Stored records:
··········

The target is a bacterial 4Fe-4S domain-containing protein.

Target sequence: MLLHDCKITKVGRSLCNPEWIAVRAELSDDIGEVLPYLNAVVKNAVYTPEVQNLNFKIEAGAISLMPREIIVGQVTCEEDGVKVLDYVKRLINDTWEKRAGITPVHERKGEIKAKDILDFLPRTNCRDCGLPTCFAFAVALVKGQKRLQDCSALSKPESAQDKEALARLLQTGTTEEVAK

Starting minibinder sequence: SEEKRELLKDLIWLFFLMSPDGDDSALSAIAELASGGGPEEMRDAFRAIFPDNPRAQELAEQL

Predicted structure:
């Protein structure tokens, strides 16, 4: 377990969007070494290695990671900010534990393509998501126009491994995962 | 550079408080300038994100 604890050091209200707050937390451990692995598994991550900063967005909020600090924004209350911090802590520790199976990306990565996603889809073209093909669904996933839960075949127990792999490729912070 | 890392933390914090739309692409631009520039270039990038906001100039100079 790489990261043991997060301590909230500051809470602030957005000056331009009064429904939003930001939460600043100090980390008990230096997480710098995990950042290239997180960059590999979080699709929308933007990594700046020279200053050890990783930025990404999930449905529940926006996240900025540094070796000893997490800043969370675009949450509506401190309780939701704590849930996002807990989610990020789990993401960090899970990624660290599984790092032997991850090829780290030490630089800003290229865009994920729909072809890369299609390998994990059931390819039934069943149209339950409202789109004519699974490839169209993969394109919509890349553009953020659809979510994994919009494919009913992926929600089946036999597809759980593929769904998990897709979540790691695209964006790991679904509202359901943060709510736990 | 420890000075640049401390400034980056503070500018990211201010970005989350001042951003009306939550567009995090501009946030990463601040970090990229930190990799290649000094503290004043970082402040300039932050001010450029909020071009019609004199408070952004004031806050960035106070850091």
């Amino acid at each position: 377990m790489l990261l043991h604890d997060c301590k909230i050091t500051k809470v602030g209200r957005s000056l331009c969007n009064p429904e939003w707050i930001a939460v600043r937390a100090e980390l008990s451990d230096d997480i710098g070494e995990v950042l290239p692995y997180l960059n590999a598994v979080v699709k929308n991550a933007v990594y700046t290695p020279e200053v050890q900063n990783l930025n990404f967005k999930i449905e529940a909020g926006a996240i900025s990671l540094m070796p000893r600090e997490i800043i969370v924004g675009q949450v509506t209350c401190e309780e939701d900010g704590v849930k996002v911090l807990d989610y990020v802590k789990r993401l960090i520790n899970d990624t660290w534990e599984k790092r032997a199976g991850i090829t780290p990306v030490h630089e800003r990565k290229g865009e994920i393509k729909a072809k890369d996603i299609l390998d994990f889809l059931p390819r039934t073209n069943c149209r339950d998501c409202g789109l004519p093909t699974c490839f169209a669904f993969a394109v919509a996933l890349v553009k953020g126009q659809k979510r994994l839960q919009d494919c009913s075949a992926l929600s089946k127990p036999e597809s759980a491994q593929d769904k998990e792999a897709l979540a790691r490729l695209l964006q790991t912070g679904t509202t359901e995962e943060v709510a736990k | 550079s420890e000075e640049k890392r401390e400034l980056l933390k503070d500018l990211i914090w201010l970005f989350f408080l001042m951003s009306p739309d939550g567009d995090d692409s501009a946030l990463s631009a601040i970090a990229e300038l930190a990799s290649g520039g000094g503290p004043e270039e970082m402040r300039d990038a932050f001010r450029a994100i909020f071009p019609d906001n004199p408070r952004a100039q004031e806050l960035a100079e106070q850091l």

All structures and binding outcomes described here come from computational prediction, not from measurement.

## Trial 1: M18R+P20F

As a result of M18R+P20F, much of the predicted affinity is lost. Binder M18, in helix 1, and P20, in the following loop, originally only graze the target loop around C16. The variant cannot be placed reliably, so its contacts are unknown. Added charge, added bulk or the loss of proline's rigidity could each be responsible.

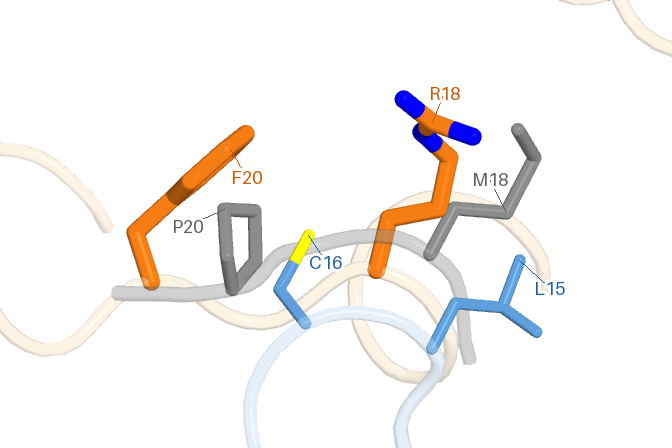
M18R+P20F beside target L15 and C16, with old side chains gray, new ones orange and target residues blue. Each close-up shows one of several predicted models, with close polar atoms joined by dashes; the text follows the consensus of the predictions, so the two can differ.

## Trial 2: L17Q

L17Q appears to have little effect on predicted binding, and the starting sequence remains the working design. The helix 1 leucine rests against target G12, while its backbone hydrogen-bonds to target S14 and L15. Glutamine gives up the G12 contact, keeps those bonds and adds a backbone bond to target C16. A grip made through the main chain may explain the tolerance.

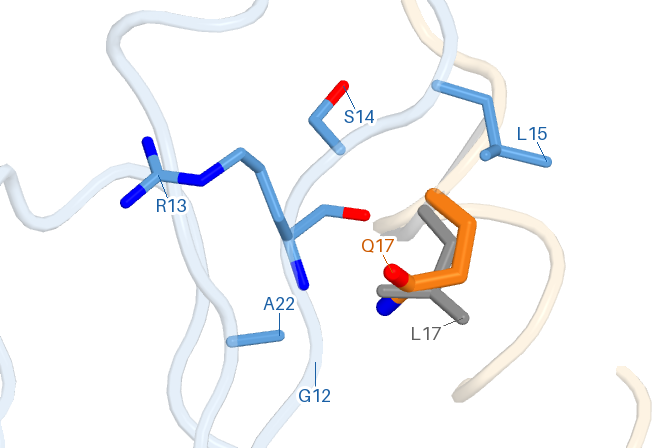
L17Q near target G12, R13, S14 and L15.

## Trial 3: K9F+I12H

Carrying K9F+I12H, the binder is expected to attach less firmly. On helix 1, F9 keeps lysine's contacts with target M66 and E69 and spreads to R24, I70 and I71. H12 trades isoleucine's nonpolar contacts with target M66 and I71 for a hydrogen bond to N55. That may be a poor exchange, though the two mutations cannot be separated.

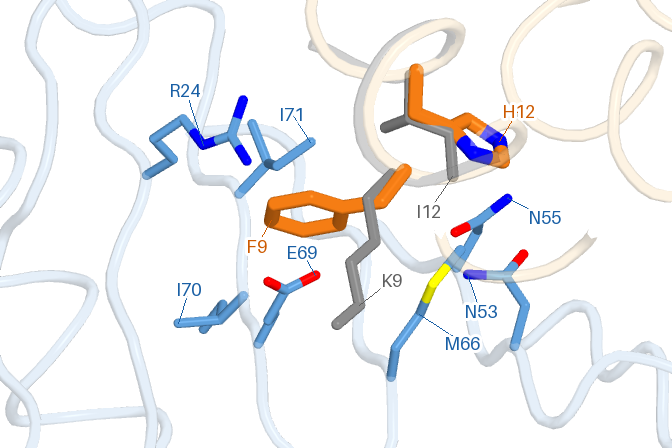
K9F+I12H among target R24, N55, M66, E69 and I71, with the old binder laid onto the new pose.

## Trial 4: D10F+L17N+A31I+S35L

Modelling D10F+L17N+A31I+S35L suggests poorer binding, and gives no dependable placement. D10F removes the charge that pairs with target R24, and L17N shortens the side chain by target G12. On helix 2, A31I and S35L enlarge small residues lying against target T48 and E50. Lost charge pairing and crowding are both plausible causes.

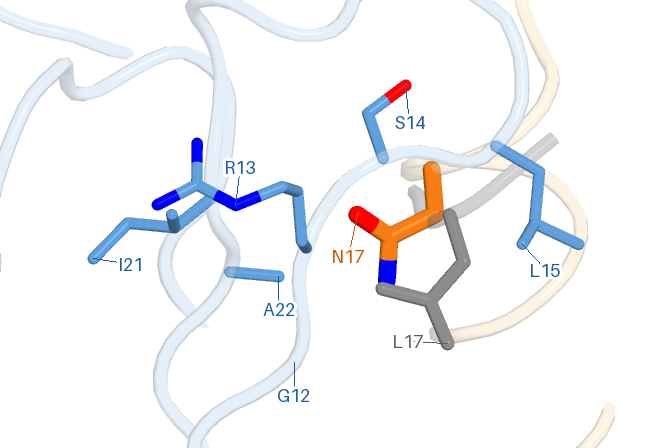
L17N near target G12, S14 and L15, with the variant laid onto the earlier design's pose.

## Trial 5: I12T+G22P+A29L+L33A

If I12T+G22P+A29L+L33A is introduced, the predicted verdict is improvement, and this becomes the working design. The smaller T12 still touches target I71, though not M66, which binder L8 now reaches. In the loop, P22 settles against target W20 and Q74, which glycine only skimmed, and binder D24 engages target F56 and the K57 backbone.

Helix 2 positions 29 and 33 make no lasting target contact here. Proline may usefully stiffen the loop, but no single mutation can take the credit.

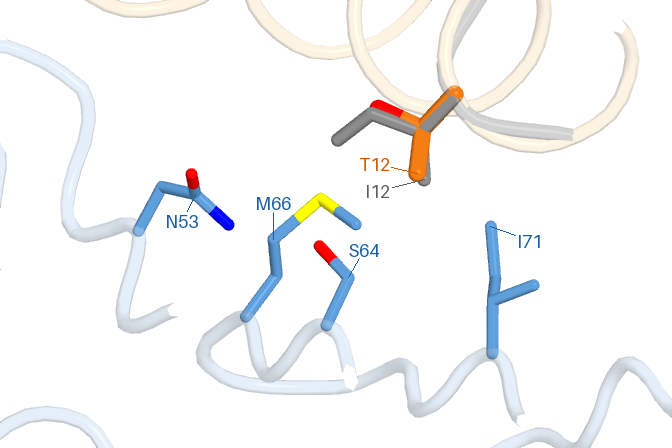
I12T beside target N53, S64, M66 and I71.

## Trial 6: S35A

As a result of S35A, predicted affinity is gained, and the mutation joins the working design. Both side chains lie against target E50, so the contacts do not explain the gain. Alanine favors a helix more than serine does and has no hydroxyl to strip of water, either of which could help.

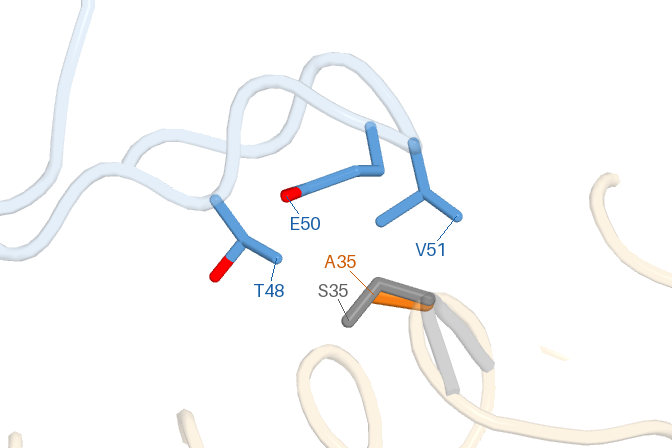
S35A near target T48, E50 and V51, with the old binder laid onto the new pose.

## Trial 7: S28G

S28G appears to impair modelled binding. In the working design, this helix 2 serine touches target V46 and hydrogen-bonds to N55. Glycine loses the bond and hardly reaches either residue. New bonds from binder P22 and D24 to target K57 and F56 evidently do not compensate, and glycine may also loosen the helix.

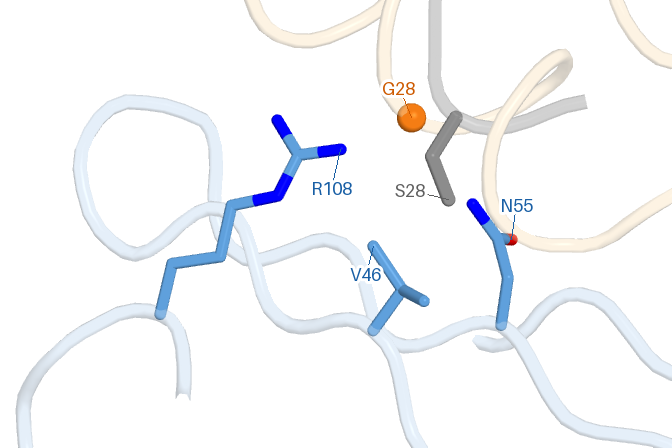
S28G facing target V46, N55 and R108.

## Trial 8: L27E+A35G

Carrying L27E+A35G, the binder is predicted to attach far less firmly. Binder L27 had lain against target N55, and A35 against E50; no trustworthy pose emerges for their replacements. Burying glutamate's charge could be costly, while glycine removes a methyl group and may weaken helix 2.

··········

• [Task to carry out] Say only how many lines above contain "affinity", with no other words.

• [Answer for the task] 2